How to complete this task –
How many lines within the records include the word "phage"? Only that number should be given.

[Records from a dataset]
────────

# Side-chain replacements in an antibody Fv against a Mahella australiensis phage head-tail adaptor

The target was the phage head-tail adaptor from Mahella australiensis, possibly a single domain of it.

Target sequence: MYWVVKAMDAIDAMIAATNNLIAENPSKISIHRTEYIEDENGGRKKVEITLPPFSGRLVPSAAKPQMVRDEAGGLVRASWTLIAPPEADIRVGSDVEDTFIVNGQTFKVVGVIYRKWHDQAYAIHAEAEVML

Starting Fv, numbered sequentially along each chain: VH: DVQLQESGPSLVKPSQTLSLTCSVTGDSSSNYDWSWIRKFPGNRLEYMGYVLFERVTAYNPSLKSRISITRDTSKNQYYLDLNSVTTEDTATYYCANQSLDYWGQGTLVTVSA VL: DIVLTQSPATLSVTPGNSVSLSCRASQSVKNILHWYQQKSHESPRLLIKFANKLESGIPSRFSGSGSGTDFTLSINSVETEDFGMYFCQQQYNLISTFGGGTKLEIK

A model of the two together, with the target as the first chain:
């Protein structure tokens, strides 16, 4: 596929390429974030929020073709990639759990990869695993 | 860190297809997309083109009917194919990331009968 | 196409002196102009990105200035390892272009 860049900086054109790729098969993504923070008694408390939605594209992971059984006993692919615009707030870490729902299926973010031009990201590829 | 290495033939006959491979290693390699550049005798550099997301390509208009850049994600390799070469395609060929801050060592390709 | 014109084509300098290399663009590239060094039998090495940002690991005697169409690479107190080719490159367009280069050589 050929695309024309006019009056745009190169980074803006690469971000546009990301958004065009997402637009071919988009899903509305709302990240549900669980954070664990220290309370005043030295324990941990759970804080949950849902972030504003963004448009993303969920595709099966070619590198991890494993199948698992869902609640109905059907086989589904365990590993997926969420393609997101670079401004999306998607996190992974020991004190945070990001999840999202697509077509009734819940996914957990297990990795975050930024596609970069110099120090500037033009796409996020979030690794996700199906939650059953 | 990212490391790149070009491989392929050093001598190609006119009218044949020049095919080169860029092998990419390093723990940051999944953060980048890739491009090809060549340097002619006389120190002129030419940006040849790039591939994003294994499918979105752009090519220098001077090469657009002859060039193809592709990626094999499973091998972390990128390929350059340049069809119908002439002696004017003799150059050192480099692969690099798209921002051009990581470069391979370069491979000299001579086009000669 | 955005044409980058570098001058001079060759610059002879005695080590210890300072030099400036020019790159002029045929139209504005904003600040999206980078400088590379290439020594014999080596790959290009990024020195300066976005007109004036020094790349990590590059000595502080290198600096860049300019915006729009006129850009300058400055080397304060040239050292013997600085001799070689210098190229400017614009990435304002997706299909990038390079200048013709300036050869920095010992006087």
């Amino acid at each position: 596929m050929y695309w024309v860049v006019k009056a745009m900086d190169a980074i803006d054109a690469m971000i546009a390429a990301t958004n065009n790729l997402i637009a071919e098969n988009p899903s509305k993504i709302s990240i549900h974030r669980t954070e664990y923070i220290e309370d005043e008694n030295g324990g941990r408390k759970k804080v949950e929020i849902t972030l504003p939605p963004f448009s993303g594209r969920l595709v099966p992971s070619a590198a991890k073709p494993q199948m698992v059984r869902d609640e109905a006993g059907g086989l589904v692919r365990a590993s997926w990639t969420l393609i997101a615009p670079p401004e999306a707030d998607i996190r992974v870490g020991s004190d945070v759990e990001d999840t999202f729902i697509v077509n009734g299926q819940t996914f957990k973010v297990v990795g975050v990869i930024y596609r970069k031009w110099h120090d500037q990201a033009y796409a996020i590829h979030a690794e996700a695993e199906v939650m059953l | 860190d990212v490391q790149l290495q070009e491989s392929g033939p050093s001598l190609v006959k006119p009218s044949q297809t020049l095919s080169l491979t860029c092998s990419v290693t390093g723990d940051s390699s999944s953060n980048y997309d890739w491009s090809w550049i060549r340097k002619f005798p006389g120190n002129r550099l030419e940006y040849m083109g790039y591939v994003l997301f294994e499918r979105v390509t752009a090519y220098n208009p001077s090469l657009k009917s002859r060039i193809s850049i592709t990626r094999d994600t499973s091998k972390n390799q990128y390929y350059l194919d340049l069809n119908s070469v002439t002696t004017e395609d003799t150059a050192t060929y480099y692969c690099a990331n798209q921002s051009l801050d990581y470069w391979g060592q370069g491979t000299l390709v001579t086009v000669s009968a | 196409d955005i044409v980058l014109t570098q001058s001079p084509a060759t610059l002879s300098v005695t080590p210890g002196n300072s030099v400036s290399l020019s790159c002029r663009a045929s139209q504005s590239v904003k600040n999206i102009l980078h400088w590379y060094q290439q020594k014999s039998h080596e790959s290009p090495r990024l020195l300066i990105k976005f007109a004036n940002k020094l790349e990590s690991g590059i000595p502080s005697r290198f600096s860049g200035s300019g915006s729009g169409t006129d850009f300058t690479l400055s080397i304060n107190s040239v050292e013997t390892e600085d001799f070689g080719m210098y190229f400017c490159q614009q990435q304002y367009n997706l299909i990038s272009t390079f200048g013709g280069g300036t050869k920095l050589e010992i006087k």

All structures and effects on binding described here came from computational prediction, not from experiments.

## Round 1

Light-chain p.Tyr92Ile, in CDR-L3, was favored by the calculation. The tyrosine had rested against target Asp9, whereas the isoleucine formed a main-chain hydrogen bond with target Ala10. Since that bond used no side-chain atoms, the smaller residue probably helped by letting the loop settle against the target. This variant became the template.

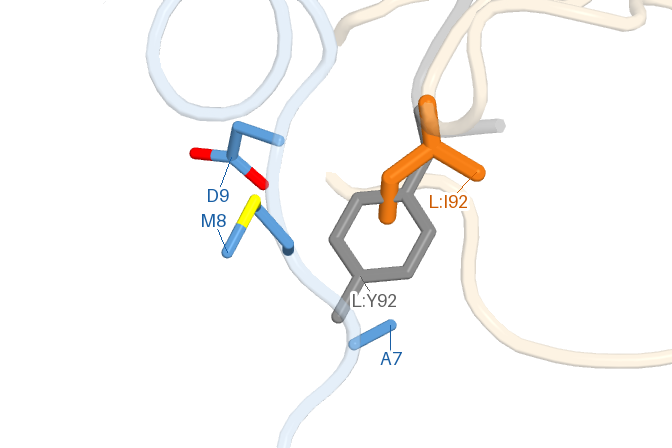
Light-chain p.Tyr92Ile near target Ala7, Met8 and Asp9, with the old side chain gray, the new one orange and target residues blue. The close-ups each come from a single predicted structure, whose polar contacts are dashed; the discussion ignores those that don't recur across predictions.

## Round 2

────────

Solution –
2